Excerpts from a dataset

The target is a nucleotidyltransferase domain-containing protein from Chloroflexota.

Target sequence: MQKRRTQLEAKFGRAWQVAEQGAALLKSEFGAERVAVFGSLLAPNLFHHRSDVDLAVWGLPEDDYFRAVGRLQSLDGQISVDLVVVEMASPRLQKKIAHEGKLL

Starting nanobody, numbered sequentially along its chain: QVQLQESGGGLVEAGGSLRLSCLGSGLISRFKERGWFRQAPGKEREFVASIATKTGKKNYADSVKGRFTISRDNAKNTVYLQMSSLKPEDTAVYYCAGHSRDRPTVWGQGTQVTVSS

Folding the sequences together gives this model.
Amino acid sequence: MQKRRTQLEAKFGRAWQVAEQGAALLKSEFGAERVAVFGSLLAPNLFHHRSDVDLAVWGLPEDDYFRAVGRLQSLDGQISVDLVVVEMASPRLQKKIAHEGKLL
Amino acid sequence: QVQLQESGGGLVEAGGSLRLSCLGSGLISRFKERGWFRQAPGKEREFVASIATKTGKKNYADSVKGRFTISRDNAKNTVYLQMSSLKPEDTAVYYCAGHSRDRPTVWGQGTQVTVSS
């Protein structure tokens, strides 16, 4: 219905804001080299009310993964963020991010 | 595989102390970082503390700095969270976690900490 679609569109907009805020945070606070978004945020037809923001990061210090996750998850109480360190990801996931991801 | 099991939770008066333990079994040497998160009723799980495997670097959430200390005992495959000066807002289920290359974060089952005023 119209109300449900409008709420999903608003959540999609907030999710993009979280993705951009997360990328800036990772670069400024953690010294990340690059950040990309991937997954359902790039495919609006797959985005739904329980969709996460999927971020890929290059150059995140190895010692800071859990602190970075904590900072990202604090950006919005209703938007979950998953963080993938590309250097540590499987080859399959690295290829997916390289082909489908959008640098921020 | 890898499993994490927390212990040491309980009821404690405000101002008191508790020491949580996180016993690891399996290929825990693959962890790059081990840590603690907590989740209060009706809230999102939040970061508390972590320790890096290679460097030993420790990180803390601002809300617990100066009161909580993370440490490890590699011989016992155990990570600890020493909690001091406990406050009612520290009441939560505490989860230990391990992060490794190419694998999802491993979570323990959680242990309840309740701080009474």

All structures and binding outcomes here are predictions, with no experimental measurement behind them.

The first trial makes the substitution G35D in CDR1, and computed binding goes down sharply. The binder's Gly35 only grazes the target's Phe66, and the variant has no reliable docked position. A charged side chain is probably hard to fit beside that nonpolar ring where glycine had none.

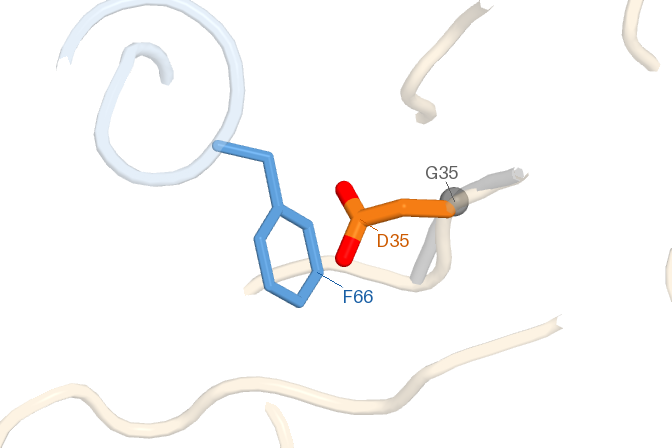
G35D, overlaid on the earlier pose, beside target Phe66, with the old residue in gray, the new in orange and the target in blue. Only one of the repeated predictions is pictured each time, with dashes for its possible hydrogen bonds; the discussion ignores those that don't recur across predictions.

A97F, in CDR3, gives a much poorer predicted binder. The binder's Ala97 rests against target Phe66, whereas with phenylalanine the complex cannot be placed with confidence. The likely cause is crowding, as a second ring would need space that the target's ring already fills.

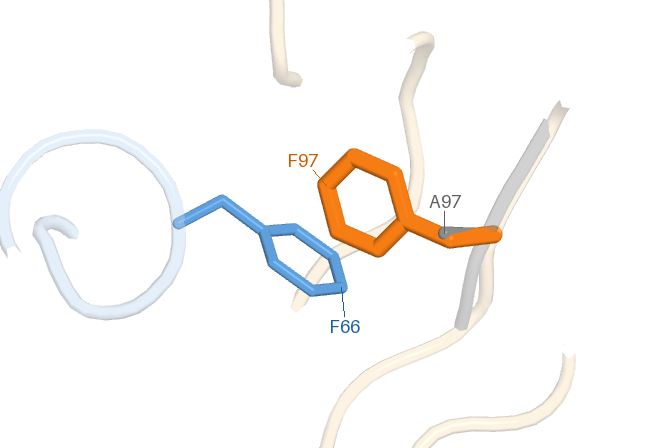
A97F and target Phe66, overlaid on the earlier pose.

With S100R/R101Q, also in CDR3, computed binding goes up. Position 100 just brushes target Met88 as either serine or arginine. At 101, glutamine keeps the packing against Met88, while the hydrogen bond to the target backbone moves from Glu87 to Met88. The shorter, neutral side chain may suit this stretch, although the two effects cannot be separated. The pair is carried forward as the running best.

_EXERCISE INSTRUCTIONS_: All lines from the line with "The first trial" through the final line of the data, both included, are to be repeated exactly; no other lines and no pictures.

_RESPONSE TO THIS TASK_:
The first trial makes the substitution G35D in CDR1, and computed binding goes down sharply. The binder's Gly35 only grazes the target's Phe66, and the variant has no reliable docked position. A charged side chain is probably hard to fit beside that nonpolar ring where glycine had none.

G35D, overlaid on the earlier pose, beside target Phe66, with the old residue in gray, the new in orange and the target in blue. Only one of the repeated predictions is pictured each time, with dashes for its possible hydrogen bonds; the discussion ignores those that don't recur across predictions.

A97F, in CDR3, gives a much poorer predicted binder. The binder's Ala97 rests against target Phe66, whereas with phenylalanine the complex cannot be placed with confidence. The likely cause is crowding, as a second ring would need space that the target's ring already fills.

A97F and target Phe66, overlaid on the earlier pose.

With S100R/R101Q, also in CDR3, computed binding goes up. Position 100 just brushes target Met88 as either serine or arginine. At 101, glutamine keeps the packing against Met88, while the hydrogen bond to the target backbone moves from Glu87 to Met88. The shorter, neutral side chain may suit this stretch, although the two effects cannot be separated. The pair is carried forward as the running best.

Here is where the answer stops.